The Antarctic Peninsula’s beauty is renowned worldwide. For millennia, the entire length of the Western Antarctic Peninsula has supported a classic polar food web featuring ice-dependent species like Adélie penguins, crabeater and Weddell seals, and whales, as well as ice-avoiding species like gentoo penguins and fur seals. Much of that food web depends on a small, but mighty crustacean, which thrive in polynyas.
Krill - Small But Mighty
Many of the iconic Antarctic species share a taste for krill - the tiny crustacean responsible for converting phytoplankton blooms into energy rich food. In addition to supporting marine biodiversity, krill regulate the global carbon cycle and provide economic resources by supporting commercial fisheries. While individually small, collectively krill are one of the most important species in the Antarctic ecosystem and the backbone of the food web.
Climate change is now rewriting the rules and is splitting the Peninsula ecosystem into two distinct regimes: the Northern Peninsula and the Southern Peninsula.
A Changing Ecosystem: The Northern Peninsula
Krill, along with many other Antarctic species, are tied to sea ice. As the ice disappears in more northern waters, these species follow the ice south. What was once a resilient polar ecosystem on the Northern Peninsula is transforming into something new — one less defined by ice, less dominated by krill, and more fragile in the face of warming seas. This shift can be traced back to the loss of sea ice.
Adélie penguins, one of the most iconic ice-dependent species, tell this story most clearly. Colonies that once numbered in the tens of thousands are declining, with several projected to become endangered or even vanish altogether in coming decades. Meanwhile, gentoo penguins and fur seals, species that avoid ice, are moving in and expanding southward.
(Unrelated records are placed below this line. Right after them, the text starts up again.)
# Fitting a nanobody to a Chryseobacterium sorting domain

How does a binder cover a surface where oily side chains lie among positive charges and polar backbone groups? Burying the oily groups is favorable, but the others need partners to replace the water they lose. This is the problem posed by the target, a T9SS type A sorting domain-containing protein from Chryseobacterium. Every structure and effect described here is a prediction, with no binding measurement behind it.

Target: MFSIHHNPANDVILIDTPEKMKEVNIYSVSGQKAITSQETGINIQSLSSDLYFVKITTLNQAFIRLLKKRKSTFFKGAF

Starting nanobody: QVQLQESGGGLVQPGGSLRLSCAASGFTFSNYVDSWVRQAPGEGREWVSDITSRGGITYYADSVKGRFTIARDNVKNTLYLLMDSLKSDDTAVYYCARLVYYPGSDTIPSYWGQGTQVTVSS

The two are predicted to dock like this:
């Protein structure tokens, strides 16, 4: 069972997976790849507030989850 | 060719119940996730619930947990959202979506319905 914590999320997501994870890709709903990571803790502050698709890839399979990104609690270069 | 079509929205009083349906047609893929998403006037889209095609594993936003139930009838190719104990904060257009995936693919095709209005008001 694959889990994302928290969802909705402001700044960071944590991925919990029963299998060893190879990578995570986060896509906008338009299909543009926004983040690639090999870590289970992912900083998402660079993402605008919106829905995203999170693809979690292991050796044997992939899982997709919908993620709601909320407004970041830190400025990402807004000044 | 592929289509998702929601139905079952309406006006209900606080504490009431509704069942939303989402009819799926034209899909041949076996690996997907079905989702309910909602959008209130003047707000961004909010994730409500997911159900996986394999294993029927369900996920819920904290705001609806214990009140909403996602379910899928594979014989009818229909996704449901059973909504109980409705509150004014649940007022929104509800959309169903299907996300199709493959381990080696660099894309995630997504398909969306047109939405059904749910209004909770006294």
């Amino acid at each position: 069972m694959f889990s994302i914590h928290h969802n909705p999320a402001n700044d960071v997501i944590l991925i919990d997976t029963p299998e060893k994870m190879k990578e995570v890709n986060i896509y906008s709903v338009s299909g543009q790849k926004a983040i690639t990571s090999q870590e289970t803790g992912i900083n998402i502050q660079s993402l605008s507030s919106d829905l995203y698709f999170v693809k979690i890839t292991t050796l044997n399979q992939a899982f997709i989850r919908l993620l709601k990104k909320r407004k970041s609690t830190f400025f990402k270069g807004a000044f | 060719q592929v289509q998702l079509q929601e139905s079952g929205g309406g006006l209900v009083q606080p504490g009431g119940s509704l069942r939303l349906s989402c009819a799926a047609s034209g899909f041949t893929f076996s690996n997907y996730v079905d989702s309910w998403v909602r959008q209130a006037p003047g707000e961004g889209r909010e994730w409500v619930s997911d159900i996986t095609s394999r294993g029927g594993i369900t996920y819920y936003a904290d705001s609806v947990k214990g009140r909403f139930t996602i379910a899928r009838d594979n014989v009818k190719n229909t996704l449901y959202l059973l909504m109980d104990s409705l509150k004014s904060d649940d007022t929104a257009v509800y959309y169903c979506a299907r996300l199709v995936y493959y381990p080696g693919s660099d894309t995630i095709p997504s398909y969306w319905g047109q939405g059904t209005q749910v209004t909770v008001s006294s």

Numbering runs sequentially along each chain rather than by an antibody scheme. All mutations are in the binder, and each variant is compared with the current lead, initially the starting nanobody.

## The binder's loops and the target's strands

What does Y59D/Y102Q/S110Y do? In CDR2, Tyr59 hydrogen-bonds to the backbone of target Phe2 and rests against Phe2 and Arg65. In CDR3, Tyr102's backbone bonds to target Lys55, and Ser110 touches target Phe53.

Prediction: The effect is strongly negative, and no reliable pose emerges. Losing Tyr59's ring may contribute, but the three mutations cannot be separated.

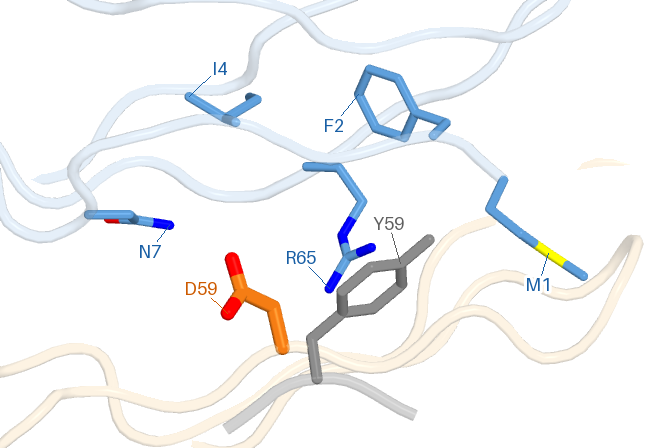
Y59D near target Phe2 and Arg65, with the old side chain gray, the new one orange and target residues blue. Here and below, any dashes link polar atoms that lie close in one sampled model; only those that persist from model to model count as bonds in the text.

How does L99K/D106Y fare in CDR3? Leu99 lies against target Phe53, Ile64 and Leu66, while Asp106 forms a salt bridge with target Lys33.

A Changing Ecosystem: The Southern Peninsula
For now, the colder climate of the southern Antarctic Peninsula has kept it more protected than the rapidly warming north. Winter sea ice still reliably forms here, and that stability helps sustain krill and the species that depend on them. In fact, some of these southern regions may offer habitat refuge into the future. Models suggest that waters in the Southern Peninsula could remain productive into the next century, especially for krill.
Conservation
There is currently a marine protected area (MPA) proposed for the Antarctic Peninsula which would provide a safeguard for this critical region and the array and abundance of life that lives there. This proposal is specifically designed to protect Antarctic krill during important life history stages, and to provide climate refugia for this keystone species. As the north warms, the southern region encompassed by the MPA provides critical habitat, providing an opportunity for krill to adapt.